The analogy is practically perfect. Singularly fed processed pet foods are just as synthetic and just as disastrous.

So I will follow the following WHO International Code of Marketing of Breast Milk Substitutes with an analogous pet food code that would truly make a difference in pet health.     

    WHO Code:

   1.  No advertising of breast milk substitutes.
   2.  No free samples to mothers.
   3.  No promotion of products through health care facilities.
   4. No company mother craft nurses to advise mothers. 
   5. No gifts or personal samples to health workers.
   6. No words or pictures idealizing artificial feeding, including pictures of infants, on the labels of the products.
   7. Information to health workers should be scientific and factual.
   8. All information on artificial feeding, including the labels, should explain the benefits of breast-feeding and the costs and    hazards associated with artificial feeding.
   9. Unsuitable products, such as sweetened condensed milk, should not be promoted for babies.

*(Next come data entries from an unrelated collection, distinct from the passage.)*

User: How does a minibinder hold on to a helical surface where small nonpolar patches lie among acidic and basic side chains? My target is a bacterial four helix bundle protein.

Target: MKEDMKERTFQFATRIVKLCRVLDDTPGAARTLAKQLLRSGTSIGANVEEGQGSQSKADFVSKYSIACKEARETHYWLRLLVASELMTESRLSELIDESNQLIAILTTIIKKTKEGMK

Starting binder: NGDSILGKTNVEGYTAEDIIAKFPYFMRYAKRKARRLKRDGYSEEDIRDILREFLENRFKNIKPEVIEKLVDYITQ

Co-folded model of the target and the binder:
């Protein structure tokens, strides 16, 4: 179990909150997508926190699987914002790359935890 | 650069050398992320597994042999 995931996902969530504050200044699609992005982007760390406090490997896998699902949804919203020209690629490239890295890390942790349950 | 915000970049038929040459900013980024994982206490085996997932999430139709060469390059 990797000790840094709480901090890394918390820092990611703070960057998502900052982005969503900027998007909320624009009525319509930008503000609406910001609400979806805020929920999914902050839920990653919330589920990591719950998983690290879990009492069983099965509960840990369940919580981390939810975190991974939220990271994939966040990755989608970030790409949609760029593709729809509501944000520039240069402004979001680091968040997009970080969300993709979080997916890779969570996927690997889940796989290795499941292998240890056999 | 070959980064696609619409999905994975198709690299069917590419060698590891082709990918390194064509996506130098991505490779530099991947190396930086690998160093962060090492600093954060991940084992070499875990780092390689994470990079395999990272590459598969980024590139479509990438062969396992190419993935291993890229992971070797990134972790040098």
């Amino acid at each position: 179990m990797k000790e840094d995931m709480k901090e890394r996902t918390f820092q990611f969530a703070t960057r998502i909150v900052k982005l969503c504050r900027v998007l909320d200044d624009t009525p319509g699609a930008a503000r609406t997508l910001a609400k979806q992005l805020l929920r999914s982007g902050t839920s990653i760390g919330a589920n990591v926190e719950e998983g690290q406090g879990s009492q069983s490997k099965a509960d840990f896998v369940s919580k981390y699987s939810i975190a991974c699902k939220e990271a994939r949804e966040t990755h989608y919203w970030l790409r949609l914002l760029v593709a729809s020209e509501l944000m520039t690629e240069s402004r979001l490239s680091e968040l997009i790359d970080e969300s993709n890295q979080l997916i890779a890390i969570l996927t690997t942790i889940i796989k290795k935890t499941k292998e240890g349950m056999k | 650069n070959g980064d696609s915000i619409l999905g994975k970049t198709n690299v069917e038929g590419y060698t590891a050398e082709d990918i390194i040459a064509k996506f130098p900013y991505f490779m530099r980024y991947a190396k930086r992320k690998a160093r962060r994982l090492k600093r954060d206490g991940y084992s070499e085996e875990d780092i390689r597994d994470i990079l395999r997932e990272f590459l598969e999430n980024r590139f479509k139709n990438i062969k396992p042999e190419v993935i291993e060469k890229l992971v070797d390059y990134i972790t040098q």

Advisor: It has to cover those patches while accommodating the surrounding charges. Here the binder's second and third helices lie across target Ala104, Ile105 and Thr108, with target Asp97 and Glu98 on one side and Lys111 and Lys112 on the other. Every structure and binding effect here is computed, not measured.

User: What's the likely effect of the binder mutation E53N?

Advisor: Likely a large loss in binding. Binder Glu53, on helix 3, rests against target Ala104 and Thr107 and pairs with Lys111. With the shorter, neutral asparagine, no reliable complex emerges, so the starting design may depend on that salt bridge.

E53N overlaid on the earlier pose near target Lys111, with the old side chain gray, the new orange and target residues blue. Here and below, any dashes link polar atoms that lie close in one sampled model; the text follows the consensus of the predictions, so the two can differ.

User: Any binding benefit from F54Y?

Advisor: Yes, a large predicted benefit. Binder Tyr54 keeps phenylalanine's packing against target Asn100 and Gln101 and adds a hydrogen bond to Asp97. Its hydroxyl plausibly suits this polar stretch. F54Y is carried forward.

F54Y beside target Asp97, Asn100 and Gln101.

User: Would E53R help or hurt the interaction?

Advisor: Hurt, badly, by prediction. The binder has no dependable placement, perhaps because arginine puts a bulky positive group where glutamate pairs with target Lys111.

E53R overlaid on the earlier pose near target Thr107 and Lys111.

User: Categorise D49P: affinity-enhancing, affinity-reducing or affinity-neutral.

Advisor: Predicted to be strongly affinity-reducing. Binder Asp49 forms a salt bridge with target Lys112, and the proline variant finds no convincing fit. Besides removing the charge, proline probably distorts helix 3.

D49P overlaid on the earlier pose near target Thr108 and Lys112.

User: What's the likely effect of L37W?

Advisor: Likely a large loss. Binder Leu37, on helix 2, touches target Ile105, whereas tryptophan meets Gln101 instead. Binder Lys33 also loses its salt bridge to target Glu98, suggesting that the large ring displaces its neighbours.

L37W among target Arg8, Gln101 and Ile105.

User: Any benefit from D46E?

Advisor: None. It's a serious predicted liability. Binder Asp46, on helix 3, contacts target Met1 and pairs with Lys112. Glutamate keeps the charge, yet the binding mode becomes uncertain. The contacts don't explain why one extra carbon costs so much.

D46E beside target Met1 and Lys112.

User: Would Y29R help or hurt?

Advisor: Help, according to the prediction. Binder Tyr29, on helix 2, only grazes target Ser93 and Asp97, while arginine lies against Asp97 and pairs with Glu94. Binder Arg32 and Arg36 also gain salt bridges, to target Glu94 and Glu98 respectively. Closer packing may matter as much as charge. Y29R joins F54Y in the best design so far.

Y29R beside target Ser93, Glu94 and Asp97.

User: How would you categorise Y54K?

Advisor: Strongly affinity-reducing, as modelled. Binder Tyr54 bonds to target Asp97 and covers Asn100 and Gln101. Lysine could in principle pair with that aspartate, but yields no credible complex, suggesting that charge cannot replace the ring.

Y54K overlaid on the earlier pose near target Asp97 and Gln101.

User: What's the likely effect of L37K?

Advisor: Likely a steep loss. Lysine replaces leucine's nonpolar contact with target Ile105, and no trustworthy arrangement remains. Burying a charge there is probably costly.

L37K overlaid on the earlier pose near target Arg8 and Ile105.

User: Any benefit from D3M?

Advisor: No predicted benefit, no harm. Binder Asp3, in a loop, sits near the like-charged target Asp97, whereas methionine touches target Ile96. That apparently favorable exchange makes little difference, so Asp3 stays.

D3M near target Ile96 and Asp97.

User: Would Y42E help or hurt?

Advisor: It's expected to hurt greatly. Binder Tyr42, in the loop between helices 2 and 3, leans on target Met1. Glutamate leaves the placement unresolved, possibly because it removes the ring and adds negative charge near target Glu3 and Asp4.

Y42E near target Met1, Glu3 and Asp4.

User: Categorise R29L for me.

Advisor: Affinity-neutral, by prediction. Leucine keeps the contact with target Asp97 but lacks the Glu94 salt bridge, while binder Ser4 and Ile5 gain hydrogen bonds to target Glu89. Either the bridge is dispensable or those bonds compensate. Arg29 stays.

   Here would be the analogous processed pet food code:

   1. No advertising of exclusively fed processed pet foods (EFPPF).
   2. No free samples of EFPPF to pet owners.     
   3. No promotion of EFPPF through veterinary clinics.    
   4. No EFPPF company sales people to advise pet owners.     
   5. No gifts or personal samples of EFPPF to veterinarians, staff, or veterinary colleges to induce them to indoctrinate clients.   
   6. No words or pictures idealizing EFPPF, or pictures of animals on the products.
   7. Information to veterinarians should be factual and scientific.     
   8. All information on EFPPFs, including labels, should explain the benefits of fresh, raw, natural feeding and the costs and hazards of artificial EFPPF feeding.     
   9. Unsuitable products containing predominantly food fractions and additives should not be promoted for animals.  

Addendum: In spite of the WHO's Code, one to two million children around the world lose their lives each year due to artificial feeding. (I would argue the same sort of numbers proportionally apply to pets.) Violators of the code include Nestlé, Gerber, Mead Johnson, Wyeth and others. Literature from these companies promotes artificial feeding without recognizing breastfeeding as the optimal form of nutrition for infants (Note that virtually every pet food manufacturer does the same exact thing vis a vis pet food.) and even suggests that breastfeeding may transmit HIV. Even if there were an increased risk of HIV, the dangers and increased mortality from bottle feeding far outdistance this. Manufacturers promoting the HIV scare don't tell you this flip side.  (See Townsend Letter, 2002; 222:99-100 and Mothering, 2001; 108.)